メクル第621号 平和ってなにか考えよう 長崎市立図書館で絵本作家・長谷川義史さん講演

絵本を通して平和の大切さを語りかける長谷川さん=長崎市、市立図書館

 絵本や遊びを通して平和について考えるイベント「みつけよう! へいわのスイッチ」が3月25日、長崎市興善(こうぜん)町の市立図書館で開かれました。「いいからいいから」シリーズなど、ユーモラスで楽しい絵本を数多く出している作家の長谷川義史(はせがわよしふみ)さん=大阪市=が講演(こうえん)し、自身の絵本の読み聞かせを交えながら、平和への思いを話しました。
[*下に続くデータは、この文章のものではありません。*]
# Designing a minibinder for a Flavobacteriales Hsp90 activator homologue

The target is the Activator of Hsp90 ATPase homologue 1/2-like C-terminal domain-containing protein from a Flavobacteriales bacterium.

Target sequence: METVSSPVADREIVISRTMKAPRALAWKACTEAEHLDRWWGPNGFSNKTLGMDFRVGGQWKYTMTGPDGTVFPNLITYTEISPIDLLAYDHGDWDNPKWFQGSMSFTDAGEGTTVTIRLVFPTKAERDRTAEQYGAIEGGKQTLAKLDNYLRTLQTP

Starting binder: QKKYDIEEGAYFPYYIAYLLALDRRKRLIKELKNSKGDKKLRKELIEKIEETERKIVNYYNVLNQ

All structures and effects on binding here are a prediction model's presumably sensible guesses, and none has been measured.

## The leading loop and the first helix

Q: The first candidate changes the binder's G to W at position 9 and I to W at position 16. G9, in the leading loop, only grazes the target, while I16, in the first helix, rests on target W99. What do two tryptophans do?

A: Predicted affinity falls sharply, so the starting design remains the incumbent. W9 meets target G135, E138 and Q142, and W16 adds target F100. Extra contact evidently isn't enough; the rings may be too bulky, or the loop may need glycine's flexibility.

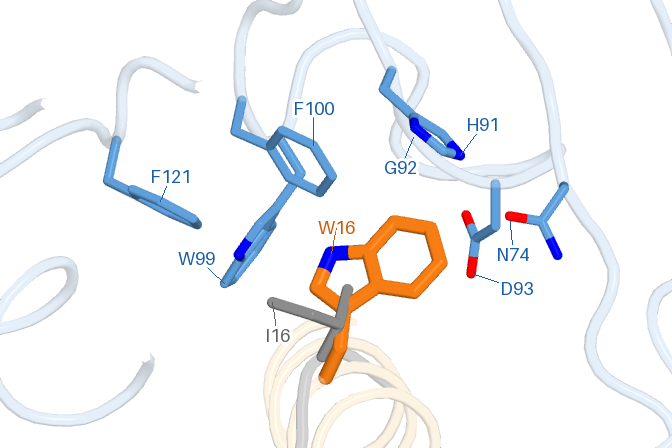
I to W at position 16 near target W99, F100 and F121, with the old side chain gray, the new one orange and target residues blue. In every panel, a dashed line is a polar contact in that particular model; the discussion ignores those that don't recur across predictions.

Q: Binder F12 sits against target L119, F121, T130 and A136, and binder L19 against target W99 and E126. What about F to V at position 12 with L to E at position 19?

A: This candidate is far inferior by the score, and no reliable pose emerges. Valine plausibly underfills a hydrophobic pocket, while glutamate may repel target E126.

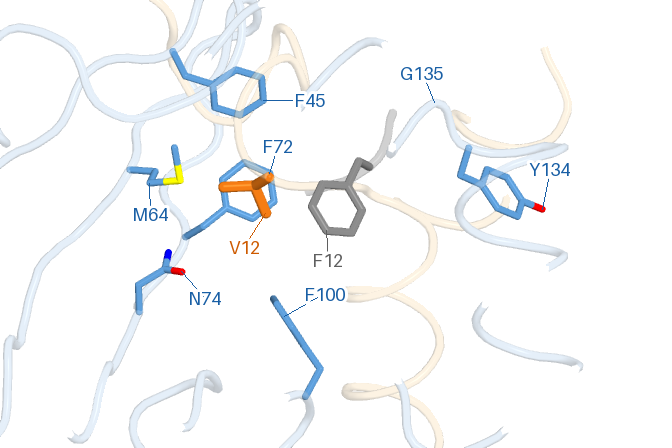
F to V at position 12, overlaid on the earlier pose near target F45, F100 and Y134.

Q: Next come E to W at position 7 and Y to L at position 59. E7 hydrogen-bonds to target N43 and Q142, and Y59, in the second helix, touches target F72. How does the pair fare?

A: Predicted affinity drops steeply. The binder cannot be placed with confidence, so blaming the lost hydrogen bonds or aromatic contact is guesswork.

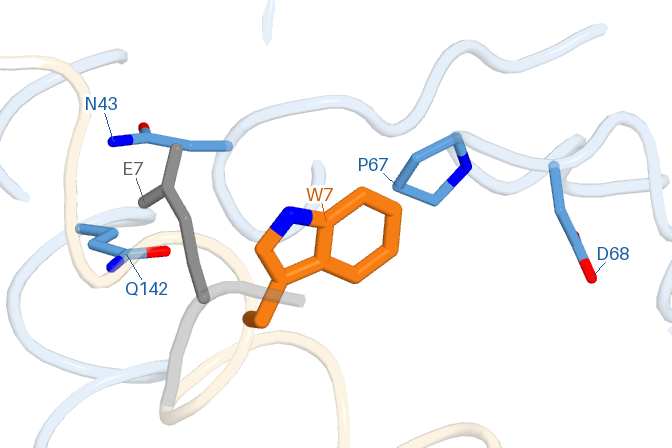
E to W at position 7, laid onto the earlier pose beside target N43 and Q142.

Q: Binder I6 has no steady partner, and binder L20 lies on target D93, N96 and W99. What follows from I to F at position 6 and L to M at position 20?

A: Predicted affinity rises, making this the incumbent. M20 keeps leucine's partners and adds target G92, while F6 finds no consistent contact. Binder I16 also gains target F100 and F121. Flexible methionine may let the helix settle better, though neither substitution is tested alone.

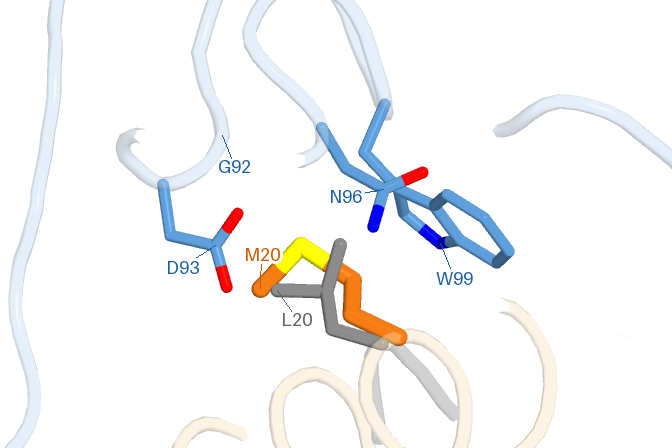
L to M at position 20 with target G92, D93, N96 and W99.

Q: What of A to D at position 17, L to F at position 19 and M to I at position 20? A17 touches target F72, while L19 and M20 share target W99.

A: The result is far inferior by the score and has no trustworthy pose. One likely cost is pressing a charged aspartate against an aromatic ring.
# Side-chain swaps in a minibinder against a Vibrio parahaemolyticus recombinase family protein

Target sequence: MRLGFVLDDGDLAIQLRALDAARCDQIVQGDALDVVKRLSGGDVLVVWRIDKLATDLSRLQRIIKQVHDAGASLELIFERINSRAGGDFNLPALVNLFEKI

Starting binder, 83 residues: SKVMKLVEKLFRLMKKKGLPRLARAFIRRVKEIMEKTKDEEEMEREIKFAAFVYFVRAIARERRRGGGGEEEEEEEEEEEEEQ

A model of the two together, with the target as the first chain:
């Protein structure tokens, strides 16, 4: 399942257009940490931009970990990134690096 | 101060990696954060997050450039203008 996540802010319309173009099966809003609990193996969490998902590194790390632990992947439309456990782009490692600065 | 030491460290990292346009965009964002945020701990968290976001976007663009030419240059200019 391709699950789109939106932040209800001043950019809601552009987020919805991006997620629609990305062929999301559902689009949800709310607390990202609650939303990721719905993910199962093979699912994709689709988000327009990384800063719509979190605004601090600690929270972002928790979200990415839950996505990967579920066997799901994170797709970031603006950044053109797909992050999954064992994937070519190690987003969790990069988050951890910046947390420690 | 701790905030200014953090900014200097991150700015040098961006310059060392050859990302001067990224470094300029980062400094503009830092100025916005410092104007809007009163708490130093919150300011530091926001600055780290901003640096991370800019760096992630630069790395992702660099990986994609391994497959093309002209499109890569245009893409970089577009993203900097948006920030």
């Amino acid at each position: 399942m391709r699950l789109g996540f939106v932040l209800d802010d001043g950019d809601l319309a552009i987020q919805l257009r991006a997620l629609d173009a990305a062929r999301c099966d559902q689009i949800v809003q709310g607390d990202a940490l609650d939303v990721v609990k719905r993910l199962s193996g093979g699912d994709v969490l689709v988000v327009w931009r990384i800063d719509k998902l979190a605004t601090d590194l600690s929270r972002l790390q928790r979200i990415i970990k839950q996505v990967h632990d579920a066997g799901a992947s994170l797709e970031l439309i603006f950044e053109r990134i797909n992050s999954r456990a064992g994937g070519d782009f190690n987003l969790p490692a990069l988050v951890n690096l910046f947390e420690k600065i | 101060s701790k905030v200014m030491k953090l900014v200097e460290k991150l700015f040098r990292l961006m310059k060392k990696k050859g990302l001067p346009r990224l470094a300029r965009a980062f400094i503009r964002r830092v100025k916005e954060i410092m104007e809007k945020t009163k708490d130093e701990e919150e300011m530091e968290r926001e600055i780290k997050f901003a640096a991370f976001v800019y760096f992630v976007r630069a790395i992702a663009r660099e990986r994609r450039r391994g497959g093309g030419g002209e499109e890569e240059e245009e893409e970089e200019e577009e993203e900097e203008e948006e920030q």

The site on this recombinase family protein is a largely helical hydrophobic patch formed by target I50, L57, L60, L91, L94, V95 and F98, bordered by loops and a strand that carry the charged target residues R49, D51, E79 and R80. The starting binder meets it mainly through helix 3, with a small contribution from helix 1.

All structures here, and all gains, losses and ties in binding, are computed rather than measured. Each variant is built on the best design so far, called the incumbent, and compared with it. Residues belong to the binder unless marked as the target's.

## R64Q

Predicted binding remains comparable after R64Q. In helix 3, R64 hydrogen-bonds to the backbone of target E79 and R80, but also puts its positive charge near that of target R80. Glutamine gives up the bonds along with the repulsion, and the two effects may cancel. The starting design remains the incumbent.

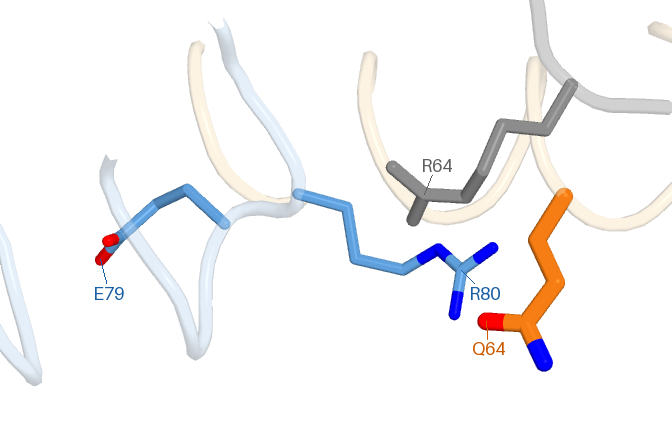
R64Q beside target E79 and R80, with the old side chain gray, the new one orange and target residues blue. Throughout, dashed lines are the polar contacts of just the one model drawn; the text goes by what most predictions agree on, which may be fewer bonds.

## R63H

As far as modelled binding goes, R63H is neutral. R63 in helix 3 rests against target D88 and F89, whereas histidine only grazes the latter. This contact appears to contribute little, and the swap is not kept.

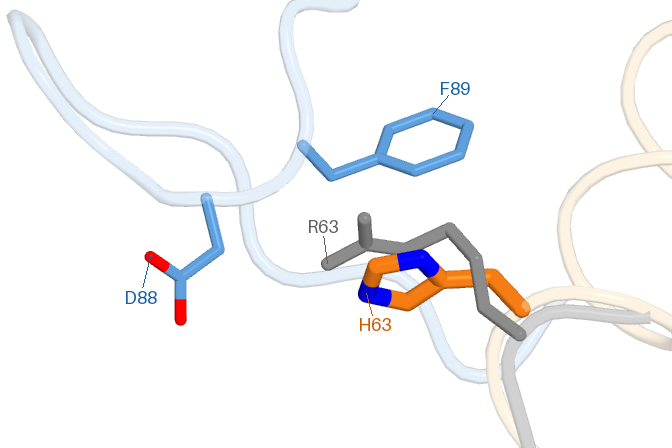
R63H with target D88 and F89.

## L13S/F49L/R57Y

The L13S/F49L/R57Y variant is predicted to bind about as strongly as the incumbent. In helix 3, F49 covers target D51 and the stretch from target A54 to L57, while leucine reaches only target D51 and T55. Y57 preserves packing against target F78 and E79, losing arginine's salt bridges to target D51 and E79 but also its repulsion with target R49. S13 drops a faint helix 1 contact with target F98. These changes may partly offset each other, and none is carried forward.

 はじめに長谷川さんは、ロシアによるウクライナ侵攻(しんこう)の状況を踏(ふ)まえて、「こんなことになんねんなと改めて思った。楽しい絵本を読めるのも平和であると気づいて、考える時間にしたい」とあいさつしました。
 読み聞かせた絵本は、「おならまんざい」(2017年)、「おじいちゃんのおじいちゃんのおじいちゃんのおじいちゃん」(00年)、「おへそのあな」(06年)、「8月6日のこと」(11年)、「ぼくがラーメンたべてるとき」(07年)、「へいわってすてきだね」(14年)など。長谷川さんの戦争反対への思いや平和を願う気持ちがにじむ作品です。
 「ぼくがラーメンたべてるとき」は、男の子が家でラーメンをすすっているその瞬間(しゅんかん)にも、世界では同じ年齢(ねんれい)くらいの子どもが遊んでいたり、牛を引いて働いていたり、倒(たお)れていたりしているということを、たんたんと描(えが)き出しています。今、地球のどこかに飢餓(きが)や戦争で苦しんでいる子どもがいるかもしれないということを突(つ)きつけ、視野(しや)を広げてくれます。
 「同じ時間にこういうことが起きていると、想像力(そうぞうりょく)をもって考えなければと思って作った絵本。平和はどこかからもらうもんじゃない。ある日一気に奪(うば)われる。毎日毎日気を付けていかないといけない」と話しました。
 「へいわってすてきだね」は、2013年6月23日の「沖縄全戦没者追悼(おきなわぜんせんぼつしゃついとう)式」で、当時小学1年の安里有生(あさとゆうき)さんが朗読(ろうどく)した詩に、長谷川さんが絵を付けた絵本です。
 「へいわってなにかな。ぼくは、かんがえたよ。」から始まり、安里さんの沖縄県・与那国(よなぐに)島での暮(く)らしこそが平和であると伝えています。

長谷川さんの話を聞く参加者=長崎市、市立図書館

 長谷川さんは「島でヤギや馬がその辺にいる、その普通(ふつう)の状態(じょうたい)っていうのが今とても大切で、平和でいたいという気持ちには垣根(かきね)がないと言っている。先の戦争でひどいめにあった人たちからバトンタッチしてもらって、僕(ぼく)らは平和にやってこられた。大人はそれを守って、次の人に伝えないといけない」と訴(うった)えました。
 講演を聞いた長崎市立戸町小2年の三浦一眞(みうらかずま)さん(7)は「戦争がなければいいなと思った。みんなが優(やさ)しい心を持つことが平和だと思う」、市立滑石(なめし)小6年の渡辺絵梨佳(わたなべえりか)さん(11)は「『へいわってすてきだね』の詩に納得(なっとく)した。平和のために、友達と仲良くすることから始めたい」と話しました。
 この日のイベントは長崎市平和推進(すいしん)課が開き、講演会には0~12歳(さい)の子どもたちやその保護者(ほごしゃ)ら100人が参加しました。

◎長崎の子どもたちへ/長谷川さんのメッセージ
 長崎にはご縁(えん)があって、毎年のように県内あちこちに来ています。長崎弁(べん)いいですよね。長崎市のまちはやっぱりちょっと外国みたいやし。離(はな)れるとまた全然違(ちが)って、自然がいっぱいで。食べ物はおいしくて。
 わははって笑って笑顔になってもらえるような楽しい絵本を描(か)いています。楽しく笑っていられるのも平穏(へいおん)で、普通(ふつう)で、平和であるからこそ。普通のありがたさ、普通は実は普通じゃないんだということを、みんなで感じながら、平和を守っていきましょうね。